За рекой над сосновой рощей взошла яркая полная луна и залила окрестности бледно-голубым светом. От неё трепетными серебрушками заиграла на перекате вода в реке, и от изб на пыльную сухую дорогу легли глубокие тени.
Я вспомнил, что дед говорил: «У луны свет чужой, она «крадёт» его у солнца». Я поглядел на луну и, заметив на ней какие-то темные пятна, спросил бабушку, отчего они.
Бабушка ответила:
— Это не пятна. Это — Каин и Авель. Каин убил Авеля и сидит там, на луне, а бедный Авель лежит у его ног мертвёхонёк.
Я пытался разглядеть, где Каин, а где Авель, но ничего не было видно, кроме расплывчатых тёмных пятен.
— Кто такой Каин? — спросил я.
— Каин — это изверг, злой человек. Авель — его брат, хороший, добрый. Каину не нравилось, что брат у него такой добрый и хороший, он и стукнул его по голове и убил. Бог покарал Каина — отправил его на луну. Там он и сидит возле убитого брата и дрожит отхолода.
Ночью мне снилось, как Каин убивает Авеля, а потом косматый, нелюдимый сидит на луне, кутаясь в лохмотья, а рядом лежит мёртвый Авель. Наверное, я кричал во сне, потому что, очнувшись, почувствовал на лбу теплую бабушкину руку. Она склонилась надо мной и сказала:
— Спи, спи, дружок.
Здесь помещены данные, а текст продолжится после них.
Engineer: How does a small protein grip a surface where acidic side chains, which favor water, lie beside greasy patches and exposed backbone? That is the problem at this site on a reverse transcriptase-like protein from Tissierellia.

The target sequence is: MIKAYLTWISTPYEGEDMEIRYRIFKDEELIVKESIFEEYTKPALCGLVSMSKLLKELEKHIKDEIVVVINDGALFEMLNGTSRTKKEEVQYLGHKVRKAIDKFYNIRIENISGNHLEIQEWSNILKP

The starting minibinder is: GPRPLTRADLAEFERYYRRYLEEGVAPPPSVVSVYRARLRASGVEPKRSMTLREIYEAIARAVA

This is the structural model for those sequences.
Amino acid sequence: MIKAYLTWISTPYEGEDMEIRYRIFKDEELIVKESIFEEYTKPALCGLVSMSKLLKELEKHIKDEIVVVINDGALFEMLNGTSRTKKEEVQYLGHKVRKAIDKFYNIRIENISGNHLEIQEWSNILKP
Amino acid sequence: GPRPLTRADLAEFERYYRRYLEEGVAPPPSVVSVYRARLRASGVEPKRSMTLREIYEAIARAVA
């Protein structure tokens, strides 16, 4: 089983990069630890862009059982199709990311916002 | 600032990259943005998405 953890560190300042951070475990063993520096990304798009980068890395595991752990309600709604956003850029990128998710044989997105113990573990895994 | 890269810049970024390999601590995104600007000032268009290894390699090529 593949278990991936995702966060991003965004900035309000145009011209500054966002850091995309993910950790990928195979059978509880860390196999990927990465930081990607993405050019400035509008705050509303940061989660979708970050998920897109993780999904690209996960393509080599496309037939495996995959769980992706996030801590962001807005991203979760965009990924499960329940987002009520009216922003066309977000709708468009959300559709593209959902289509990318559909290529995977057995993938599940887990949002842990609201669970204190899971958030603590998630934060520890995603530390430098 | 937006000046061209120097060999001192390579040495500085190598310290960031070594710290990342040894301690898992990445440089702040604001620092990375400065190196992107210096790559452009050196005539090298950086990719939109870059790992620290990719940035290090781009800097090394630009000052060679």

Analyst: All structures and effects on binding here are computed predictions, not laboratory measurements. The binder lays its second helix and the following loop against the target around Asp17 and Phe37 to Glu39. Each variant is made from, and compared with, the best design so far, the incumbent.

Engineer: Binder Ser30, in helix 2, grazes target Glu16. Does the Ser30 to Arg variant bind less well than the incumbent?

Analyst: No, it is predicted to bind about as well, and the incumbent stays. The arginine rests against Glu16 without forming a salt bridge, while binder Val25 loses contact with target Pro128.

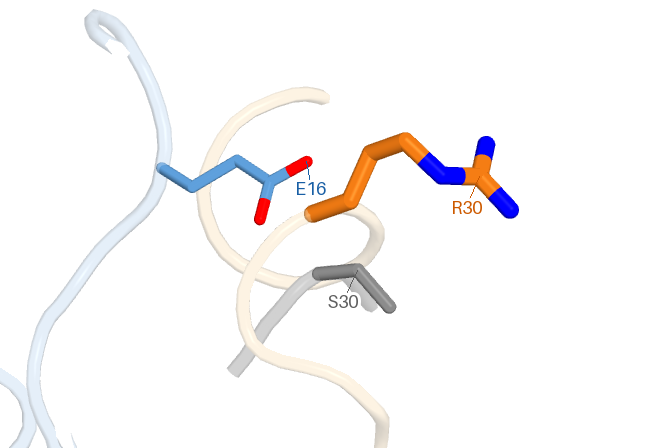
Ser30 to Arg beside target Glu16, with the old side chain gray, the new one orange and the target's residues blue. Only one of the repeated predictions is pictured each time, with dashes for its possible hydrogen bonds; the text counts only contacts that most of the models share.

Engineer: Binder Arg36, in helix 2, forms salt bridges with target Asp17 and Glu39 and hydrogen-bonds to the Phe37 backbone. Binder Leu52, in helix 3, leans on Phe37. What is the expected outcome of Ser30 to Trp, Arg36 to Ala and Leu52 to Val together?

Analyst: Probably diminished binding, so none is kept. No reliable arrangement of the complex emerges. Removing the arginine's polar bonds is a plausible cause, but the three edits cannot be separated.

Неужто худое приснилось? Успокойся, чадушко.
* * *
Взрослые весь день были на работе в поле, дома оставались только дети. Сестры — двойняшки Паня и Шура играли на улице возле дома, мы с братом Алексеем ловили удочками на реке ленивых пескарей и возвращались домой только к вечеру, к приходу овец.
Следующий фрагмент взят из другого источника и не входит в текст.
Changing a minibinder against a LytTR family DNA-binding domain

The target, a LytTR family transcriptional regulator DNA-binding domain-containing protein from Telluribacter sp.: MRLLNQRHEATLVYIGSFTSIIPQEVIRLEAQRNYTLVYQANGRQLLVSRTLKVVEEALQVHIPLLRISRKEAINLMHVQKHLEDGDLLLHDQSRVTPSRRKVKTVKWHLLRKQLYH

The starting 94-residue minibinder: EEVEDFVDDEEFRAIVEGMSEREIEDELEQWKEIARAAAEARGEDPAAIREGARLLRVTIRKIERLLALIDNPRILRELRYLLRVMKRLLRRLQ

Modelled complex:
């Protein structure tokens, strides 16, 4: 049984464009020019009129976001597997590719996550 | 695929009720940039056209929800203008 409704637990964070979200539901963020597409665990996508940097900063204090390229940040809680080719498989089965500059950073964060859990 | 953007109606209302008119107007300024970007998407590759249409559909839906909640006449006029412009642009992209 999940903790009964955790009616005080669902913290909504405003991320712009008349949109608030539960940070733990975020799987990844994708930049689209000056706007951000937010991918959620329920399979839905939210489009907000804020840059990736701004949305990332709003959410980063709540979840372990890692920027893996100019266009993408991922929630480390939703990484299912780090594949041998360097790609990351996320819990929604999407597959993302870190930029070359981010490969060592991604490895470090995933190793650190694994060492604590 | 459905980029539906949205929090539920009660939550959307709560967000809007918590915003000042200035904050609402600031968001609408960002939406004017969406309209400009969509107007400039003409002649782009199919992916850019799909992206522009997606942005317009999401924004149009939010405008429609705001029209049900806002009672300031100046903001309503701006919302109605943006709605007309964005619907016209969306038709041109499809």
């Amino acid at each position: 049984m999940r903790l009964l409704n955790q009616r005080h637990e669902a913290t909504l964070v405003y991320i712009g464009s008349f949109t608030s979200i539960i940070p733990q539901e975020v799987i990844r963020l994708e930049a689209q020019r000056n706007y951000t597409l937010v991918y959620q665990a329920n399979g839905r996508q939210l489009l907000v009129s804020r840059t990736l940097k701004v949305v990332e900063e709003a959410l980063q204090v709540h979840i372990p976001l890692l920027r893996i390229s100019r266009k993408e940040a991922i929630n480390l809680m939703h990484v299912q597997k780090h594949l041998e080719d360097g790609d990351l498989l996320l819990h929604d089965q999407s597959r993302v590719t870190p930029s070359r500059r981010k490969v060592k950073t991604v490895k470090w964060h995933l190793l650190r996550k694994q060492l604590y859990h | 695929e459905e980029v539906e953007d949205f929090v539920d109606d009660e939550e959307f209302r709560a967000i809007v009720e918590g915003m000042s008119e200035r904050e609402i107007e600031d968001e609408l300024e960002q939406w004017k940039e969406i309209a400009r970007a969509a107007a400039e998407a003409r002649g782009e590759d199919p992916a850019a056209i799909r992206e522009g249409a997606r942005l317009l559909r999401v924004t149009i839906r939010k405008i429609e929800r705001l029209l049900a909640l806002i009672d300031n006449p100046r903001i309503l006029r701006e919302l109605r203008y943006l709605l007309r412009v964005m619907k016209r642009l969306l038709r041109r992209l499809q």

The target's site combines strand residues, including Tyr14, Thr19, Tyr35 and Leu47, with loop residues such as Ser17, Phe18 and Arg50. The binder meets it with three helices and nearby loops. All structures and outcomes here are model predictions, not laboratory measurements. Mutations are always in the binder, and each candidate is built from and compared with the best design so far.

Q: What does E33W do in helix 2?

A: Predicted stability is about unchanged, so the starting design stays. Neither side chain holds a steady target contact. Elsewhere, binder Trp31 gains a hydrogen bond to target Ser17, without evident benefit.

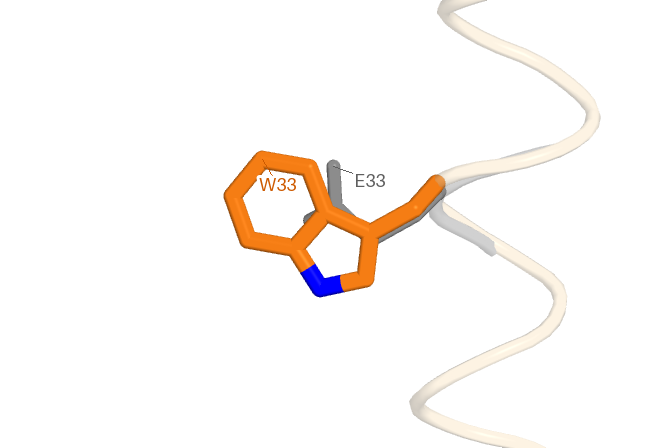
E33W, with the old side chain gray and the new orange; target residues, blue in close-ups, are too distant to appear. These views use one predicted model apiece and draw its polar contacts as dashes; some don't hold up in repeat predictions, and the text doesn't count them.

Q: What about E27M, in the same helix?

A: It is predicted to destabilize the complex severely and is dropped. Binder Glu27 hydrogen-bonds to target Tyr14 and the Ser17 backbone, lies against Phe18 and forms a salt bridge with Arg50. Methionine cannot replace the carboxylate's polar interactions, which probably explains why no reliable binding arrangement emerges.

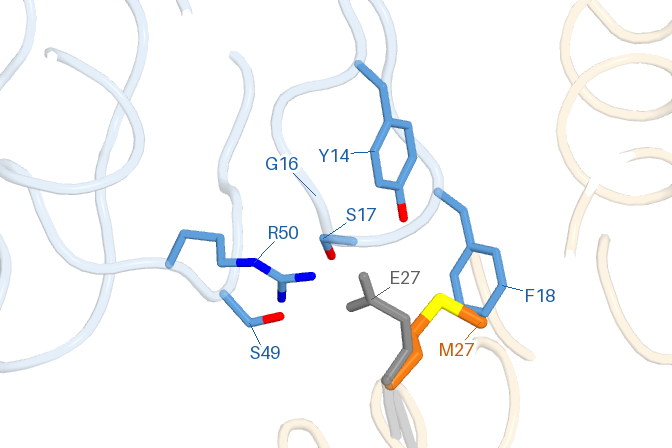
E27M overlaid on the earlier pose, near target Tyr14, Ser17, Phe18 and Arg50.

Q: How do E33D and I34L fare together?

Каждая семья тогда держала помногу овец. У нас было шесть ярок и баран.
Солнце клонилось к закату. Мы сидели возле дома на скамье и поджидали овечье стадо. И вот оно показалось на дороге — большое, шумное, топотливое. Улица наполнилась блеяньем, стадо шло быстро, в облаке пыли. Сестренки, завидя его, истошно завопили: «Овцы бежа-а-ат!».
Мы сорвались с места и с кусочками хлеба в руках помчались встречать овец. Их надо было привести домой и запереть во двор, иначе они разбегутся по проулкам — не сразу потом соберёшь.
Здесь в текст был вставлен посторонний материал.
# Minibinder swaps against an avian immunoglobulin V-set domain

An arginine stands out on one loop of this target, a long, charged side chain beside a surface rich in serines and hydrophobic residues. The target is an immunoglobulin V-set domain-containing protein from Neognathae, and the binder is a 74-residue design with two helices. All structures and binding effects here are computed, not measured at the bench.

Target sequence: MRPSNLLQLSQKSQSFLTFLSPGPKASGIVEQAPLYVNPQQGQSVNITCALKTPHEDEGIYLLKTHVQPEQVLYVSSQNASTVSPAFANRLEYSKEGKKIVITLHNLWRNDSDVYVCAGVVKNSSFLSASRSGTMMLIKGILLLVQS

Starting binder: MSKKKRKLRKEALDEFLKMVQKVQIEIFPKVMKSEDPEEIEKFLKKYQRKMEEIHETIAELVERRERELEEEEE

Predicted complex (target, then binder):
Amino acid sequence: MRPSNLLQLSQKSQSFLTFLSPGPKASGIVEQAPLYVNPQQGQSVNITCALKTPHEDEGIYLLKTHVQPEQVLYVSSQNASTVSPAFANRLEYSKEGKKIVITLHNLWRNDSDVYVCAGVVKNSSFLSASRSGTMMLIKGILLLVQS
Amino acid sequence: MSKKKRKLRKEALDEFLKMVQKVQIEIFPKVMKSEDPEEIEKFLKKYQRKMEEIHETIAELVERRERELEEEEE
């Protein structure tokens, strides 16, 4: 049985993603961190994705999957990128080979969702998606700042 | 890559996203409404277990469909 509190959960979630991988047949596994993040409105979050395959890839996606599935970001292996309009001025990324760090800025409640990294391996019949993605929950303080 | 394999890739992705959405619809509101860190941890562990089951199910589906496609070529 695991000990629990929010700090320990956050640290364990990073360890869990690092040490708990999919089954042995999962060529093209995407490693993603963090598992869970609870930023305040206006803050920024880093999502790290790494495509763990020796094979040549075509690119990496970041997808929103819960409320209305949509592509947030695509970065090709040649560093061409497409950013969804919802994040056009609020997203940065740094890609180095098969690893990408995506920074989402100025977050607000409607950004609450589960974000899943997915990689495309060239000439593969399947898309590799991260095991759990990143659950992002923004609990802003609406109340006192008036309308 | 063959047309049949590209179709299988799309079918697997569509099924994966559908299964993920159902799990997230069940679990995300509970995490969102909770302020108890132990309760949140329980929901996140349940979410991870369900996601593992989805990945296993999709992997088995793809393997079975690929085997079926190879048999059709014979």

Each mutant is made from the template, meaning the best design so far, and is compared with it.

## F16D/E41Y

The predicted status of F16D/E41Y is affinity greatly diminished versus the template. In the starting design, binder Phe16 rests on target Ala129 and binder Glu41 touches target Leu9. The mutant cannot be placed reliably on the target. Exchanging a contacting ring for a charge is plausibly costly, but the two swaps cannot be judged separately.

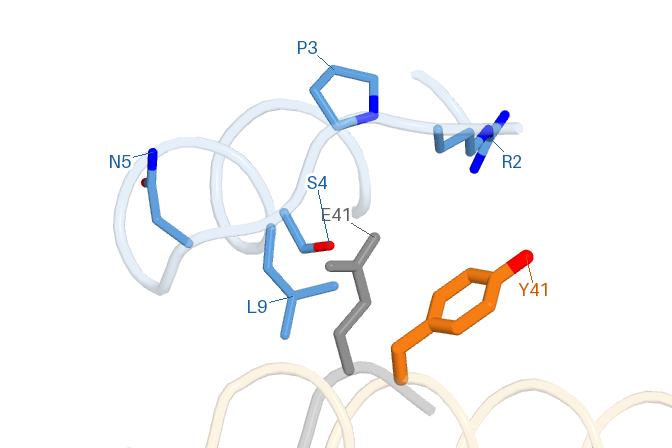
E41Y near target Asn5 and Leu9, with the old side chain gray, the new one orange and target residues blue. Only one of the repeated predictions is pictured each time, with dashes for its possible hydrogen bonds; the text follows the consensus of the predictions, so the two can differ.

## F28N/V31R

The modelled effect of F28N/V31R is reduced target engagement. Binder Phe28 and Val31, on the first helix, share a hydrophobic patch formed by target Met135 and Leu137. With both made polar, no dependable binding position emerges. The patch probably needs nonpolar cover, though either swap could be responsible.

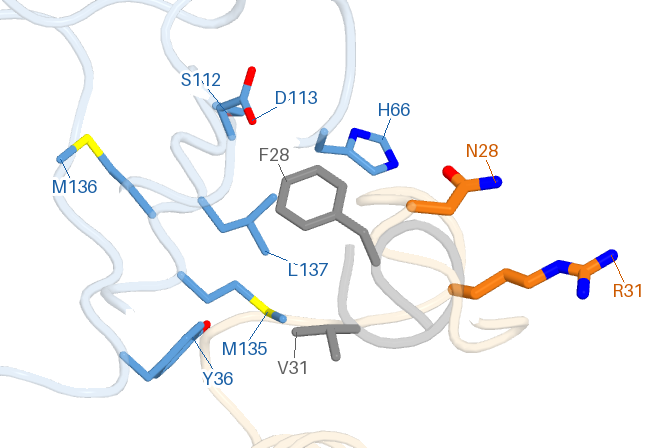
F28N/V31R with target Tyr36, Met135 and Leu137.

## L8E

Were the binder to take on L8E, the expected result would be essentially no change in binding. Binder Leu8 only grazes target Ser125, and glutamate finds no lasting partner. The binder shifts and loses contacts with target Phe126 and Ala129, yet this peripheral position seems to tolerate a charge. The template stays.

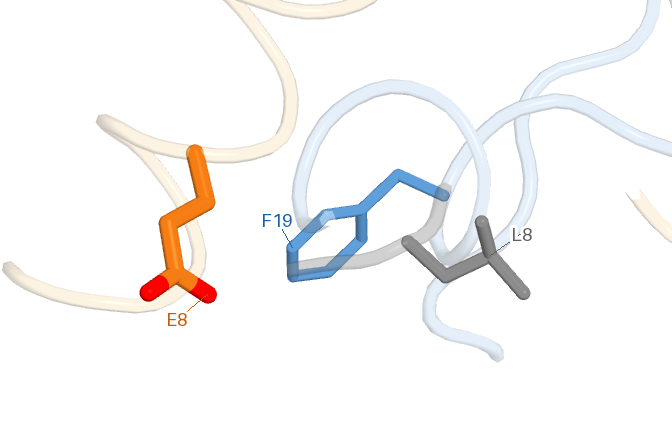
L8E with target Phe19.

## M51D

Со всех сторон слышалось это: «Овци бежа-а-ат!» — словно кличи воинственных индейцев, и отовсюду к стаду спешили дети, старики, старухи с кусочками хлеба. Наша старшая сестра Мария подбежала к барану Борьке и стала его подманивать хлебом, повторяя «Чиги-чиги-чиги!» Чёрный круторогий баран, послушно потянувшись за хлебом в Машиной руке, пошёл за ней к дому, а за ним и все наши овечки. Дверь во двор была уже открыта, овцы вбежали в него, Алексей тотчас закрыл ворота.